Wagner nannte als eine wesentliche Aufgabe für die Städte selbst, eine wachsende politische Beteiligung der Bürgerinnen und Bürger zu fördern. Die Demokratie in den Städten müsse gestärkt werden. Die Stadt habe nur Zukunft, wenn sich die Bürgerinnen und Bürger mit ihr identifizieren, sich in ihr wohlfühlen, sich für sie engagieren. In neuen Beteiligungsformen wie Stadtteilforen, Bürgerhaushalten, bei der Diskussion städtischer Leitbilder oder in kriminalpräventiven Gremien könnten die Menschen freiwillig Politik mitgestalten. Hier hätten die Städte von sich aus - ohne gesetzliche Regelung - schon gute Erfolge erzielt. Dieser Weg, so der stellvertretende Städtetagspräsident, sei verstärkt weiter zu verfolgen.

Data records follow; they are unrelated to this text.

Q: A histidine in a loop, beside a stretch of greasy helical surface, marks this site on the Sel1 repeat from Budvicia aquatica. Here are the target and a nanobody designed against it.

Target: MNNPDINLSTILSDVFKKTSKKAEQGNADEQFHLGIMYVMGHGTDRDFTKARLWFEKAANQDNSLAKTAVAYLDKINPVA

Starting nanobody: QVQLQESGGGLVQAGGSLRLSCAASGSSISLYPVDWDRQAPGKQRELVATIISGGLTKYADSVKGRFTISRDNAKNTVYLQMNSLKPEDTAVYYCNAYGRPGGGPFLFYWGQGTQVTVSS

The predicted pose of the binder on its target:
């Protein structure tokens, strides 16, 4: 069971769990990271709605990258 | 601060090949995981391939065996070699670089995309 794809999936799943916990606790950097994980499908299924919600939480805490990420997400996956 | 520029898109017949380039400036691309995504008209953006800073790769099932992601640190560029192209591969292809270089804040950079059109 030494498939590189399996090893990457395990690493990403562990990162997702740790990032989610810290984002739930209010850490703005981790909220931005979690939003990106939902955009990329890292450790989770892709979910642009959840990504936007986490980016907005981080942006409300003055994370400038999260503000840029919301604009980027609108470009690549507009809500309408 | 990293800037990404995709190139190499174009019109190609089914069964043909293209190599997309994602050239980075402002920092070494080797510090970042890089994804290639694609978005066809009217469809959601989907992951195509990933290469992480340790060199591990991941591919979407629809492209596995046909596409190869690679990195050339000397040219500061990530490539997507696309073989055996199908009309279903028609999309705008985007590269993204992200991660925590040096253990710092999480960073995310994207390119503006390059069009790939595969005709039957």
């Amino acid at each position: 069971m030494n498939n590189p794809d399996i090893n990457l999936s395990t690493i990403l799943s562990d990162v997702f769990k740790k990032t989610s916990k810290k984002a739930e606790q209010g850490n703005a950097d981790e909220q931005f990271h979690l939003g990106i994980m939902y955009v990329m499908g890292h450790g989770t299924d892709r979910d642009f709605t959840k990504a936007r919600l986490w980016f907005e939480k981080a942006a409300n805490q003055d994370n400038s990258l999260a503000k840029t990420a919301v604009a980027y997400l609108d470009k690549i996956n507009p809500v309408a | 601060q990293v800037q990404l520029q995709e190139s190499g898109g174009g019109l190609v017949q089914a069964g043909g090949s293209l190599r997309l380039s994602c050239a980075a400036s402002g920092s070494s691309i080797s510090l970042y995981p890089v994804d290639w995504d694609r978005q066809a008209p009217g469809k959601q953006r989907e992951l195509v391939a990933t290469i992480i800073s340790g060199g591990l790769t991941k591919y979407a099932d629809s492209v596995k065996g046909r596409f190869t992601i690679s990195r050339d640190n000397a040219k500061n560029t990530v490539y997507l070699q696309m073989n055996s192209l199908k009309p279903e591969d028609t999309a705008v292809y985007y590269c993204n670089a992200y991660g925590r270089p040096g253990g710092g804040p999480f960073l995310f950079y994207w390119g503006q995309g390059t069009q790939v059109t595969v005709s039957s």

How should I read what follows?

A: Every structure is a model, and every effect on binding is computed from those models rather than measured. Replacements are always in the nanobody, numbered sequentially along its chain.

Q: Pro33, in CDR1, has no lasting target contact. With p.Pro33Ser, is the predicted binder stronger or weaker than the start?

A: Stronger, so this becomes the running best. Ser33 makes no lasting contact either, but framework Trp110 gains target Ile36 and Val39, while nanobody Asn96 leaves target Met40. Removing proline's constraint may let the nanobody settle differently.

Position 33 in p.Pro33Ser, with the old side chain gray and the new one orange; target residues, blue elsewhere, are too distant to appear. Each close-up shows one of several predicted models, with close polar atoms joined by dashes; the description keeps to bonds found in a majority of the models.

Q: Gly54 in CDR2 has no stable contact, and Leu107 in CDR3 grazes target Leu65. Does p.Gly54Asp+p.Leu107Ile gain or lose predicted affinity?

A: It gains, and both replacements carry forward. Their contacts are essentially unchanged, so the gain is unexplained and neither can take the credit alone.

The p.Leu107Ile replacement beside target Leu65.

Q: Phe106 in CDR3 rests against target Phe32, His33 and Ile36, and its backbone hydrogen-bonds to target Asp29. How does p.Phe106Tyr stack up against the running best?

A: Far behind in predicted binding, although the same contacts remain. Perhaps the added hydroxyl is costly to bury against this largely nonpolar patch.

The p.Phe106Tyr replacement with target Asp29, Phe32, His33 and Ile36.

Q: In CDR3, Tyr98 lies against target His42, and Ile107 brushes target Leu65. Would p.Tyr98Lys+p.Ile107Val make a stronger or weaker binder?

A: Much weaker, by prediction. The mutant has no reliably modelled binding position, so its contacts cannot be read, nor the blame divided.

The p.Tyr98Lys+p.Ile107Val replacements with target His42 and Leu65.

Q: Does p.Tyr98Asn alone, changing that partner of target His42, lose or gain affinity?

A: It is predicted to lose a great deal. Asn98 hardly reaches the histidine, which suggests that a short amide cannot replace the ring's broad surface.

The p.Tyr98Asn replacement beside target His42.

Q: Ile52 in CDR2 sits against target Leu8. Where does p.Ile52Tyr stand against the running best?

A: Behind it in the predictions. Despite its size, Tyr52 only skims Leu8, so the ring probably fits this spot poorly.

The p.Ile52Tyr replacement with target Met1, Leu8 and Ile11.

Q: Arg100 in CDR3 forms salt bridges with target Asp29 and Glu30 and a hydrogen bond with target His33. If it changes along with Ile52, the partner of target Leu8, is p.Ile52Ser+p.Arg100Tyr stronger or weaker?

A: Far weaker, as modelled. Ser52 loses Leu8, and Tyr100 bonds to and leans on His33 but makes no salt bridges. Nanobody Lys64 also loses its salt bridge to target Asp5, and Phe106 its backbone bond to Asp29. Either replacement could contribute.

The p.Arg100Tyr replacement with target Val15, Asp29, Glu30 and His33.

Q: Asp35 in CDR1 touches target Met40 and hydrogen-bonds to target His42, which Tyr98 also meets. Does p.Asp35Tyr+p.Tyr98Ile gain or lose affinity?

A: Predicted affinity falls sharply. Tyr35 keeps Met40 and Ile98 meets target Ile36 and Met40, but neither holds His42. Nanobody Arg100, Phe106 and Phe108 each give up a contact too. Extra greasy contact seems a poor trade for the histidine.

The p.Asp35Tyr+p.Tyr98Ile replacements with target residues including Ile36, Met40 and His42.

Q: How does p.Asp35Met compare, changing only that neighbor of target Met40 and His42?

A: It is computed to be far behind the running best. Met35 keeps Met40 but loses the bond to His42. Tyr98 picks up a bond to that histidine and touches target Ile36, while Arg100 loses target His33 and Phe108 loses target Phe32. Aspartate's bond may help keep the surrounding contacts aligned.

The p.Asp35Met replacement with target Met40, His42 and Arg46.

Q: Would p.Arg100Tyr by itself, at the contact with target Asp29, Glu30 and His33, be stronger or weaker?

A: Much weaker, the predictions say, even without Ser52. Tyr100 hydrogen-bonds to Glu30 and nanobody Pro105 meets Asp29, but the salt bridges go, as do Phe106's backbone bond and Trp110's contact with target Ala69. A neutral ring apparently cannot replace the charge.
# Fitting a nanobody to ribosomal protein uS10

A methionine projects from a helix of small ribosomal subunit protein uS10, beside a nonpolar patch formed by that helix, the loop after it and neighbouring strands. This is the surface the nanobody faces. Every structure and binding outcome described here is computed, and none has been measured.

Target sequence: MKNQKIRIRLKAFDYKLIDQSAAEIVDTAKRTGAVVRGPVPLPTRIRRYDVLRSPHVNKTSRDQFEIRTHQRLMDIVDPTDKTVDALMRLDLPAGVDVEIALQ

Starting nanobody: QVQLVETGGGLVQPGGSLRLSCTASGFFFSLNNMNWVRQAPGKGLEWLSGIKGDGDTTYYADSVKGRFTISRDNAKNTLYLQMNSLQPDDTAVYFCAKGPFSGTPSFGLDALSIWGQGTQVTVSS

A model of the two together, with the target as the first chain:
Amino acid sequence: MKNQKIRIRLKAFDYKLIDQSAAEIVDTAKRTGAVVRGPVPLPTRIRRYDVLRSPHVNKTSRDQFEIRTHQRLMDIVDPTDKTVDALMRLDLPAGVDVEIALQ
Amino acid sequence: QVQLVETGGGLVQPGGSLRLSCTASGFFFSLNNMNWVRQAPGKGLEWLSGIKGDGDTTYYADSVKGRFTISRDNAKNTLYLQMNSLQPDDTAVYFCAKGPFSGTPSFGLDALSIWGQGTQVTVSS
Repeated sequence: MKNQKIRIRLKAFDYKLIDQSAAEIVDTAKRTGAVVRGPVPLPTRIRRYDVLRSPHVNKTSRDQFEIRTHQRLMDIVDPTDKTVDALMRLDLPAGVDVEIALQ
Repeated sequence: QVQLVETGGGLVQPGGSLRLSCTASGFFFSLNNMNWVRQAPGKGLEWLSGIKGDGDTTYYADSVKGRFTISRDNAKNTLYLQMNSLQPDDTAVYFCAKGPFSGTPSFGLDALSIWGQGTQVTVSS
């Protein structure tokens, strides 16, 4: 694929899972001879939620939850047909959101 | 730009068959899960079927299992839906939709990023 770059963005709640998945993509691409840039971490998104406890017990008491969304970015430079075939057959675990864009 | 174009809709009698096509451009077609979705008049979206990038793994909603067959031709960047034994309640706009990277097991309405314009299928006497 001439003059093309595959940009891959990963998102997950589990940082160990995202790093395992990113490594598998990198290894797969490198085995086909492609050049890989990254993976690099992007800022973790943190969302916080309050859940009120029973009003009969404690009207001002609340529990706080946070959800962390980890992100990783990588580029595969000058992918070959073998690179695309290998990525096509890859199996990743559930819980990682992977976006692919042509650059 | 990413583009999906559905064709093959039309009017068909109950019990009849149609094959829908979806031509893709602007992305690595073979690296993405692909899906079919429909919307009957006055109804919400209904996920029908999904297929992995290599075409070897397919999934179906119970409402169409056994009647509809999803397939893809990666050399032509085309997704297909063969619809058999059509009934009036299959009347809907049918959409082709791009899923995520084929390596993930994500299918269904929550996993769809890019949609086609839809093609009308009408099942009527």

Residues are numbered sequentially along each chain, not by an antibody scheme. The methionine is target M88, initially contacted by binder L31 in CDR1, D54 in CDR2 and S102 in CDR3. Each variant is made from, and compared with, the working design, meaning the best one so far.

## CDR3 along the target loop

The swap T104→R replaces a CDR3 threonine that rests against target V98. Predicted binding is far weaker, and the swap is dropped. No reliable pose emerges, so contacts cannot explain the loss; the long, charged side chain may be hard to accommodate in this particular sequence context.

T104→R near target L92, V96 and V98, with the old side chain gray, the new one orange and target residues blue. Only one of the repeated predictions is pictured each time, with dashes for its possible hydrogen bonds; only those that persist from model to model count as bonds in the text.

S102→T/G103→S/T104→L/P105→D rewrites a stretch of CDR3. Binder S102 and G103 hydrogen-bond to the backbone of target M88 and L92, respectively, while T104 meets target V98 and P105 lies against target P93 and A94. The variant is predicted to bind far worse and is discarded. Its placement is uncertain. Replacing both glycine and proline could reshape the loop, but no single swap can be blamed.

"Uns erscheint sinnvoll, über eine Ergänzung der repräsentativen Demokratie durch plebiszitäre und vor allem kooperative Elemente nachzudenken. Die Bereitschaft von Rat und Verwaltung, durch Bürgerbeteiligung Kooperation und Konsens mit den Bürgerinnen und Bürgern zu suchen, verbessert die Entscheidungsgrundlagen des Rates. Bürgerbeteiligung kann die Information über die Stadt und das Interesse am Gemeinwesen fördern. Die Bürger müssen sich ernstgenommen wissen", sagte Oberbürgermeister Dr. Wagner.